By contrast any other family pay tax when passing down wealth.

c) the family get to only pay "rent" for the rooms they officially use, while retaining enough control to prevent anyone else moving into live in the rest. Often the bit that gets put in the trust is all the big costly bit (the dilapidated expensive to maintain old house) while the family keep other easier assets.

By contrast, I have to pay for my whole house. If I only paid for say, the upstairs, the landlord would no doubt move someone else in downstairs.

Downside: they are stuck with it. Very difficult to move etc without losing the value.

It's a clever swindle though and it's how the very highest aristocracy can maintain their huge wealth. Often they keep proper ownership of the most income generative/low cost assets, and what gets put into the trust is the bit that's too expensive to maintain unless it's in a neat tax free charity

HairyToity · 16/07/2022 20:35

We have some family money. The family ethos:

  • You can live in a house bought with family money
  • You can live in a house owned by the family
  • You can live off income from your job
  • You can live off rents (after maintenance, repairs, money for a sinking fund - the big ones off expenses, tax all paid)
  • You can live off interest
  • You can work in family business and spend some of the net profit (although ideally roll most of the money back in)
  • You do not sell the assets. Once the assets start to be sold, the money gets frittered, and it is soon all gone.

I was basically told money I earnt could be spent, family money had heen built up by people who had worked hard / saved / been entrepreneurial before me, and should be passed down the generations. It is a safety net for everyone.

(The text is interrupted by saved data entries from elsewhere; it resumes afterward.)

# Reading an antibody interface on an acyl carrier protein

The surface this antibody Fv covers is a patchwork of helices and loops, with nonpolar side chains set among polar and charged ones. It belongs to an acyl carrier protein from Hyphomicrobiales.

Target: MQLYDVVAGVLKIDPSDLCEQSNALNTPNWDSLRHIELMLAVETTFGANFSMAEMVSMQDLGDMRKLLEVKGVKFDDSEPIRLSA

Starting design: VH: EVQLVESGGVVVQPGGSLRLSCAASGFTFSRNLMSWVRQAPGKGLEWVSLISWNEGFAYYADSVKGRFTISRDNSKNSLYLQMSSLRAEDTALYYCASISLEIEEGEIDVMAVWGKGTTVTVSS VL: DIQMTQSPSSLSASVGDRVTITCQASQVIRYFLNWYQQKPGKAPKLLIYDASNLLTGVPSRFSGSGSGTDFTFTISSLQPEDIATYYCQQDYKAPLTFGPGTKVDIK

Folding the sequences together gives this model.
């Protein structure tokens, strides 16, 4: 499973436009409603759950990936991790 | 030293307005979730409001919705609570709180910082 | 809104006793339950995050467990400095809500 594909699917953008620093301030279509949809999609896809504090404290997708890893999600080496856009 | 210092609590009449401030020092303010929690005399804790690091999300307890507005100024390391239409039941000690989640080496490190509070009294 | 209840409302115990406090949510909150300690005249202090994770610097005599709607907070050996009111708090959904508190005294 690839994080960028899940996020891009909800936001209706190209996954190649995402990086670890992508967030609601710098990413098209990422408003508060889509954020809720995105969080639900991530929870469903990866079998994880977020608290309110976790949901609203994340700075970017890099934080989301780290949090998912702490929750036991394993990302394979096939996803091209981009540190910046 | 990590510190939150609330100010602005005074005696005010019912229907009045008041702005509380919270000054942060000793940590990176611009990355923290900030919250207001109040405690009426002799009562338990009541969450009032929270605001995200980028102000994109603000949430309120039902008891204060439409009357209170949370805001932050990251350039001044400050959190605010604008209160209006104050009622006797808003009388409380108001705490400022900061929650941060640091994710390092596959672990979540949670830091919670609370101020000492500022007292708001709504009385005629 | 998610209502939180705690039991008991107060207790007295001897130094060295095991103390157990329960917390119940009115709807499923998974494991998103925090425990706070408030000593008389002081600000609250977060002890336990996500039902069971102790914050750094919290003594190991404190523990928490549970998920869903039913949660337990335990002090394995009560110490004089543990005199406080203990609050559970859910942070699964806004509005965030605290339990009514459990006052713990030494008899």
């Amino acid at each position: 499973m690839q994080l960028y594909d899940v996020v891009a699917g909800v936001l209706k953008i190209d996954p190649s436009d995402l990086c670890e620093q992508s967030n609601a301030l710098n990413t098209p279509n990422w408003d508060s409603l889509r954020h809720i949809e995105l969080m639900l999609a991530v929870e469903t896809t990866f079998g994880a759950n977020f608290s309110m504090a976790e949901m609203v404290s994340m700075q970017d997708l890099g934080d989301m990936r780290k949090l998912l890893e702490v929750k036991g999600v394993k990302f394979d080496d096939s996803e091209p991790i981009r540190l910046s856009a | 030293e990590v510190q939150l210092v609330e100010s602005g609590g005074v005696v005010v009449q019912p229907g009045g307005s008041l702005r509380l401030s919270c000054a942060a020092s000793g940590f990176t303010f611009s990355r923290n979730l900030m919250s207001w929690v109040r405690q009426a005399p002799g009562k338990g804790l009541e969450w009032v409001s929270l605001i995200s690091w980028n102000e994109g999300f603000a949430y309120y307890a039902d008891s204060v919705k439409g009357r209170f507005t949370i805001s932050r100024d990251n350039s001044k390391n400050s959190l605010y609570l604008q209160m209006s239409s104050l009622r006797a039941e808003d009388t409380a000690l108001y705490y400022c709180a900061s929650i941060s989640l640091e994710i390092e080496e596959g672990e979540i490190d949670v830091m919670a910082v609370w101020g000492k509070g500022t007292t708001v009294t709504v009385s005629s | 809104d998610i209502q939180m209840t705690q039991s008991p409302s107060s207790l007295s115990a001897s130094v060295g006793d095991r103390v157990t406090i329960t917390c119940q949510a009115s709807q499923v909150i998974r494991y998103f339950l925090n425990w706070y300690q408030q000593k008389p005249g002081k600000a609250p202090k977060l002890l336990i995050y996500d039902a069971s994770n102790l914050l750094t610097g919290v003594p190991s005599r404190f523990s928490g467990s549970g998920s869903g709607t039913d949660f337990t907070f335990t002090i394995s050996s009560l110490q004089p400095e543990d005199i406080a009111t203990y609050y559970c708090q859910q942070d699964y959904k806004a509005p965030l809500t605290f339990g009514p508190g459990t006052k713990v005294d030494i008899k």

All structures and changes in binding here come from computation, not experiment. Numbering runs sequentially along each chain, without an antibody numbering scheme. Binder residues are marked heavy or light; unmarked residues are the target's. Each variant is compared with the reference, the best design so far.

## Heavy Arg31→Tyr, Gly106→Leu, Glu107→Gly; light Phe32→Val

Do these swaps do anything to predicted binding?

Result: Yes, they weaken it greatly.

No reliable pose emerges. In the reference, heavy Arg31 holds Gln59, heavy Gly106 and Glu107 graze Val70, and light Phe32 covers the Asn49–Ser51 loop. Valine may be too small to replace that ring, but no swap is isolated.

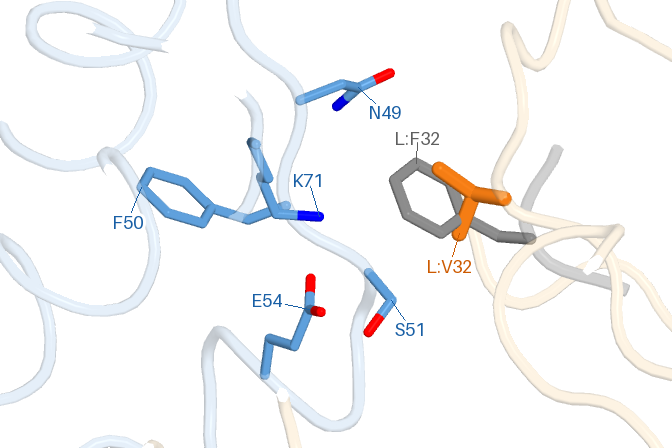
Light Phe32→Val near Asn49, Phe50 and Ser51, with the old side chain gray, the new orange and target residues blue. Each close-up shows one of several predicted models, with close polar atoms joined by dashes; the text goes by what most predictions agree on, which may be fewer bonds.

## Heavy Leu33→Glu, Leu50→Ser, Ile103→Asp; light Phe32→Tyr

caringcarer · 16/07/2022 22:04

I will be leaving a significant number of my btl properties to my dgc with my dd having a lifetime interest so she gets rental incomes for the rest of her life but she can't sell them as owned by my dgc. It protects the properties in case of a breakdown of her marriage. It means my sil would have no claim over properties whereas if I left them to my dd he would have. Neither of my ds's have children and both say ATM they don't want children so I can't do this with them. However I am considering putting the properties they will inherit into a trust to protect them. I don't think it is wrong to want to pass wealth on to your descendants. I think it is pretty normal tbh. I would not live in a house falling apart and not get it fixed though.

caringcarer · 16/07/2022 22:08

Just for clarity I pay all taxes due on my property portfolio. I just want to avoid as much inheritance tax as possible. Hence I do the £3000 per year gifting inheritance tax free. That is £1k for each child each year.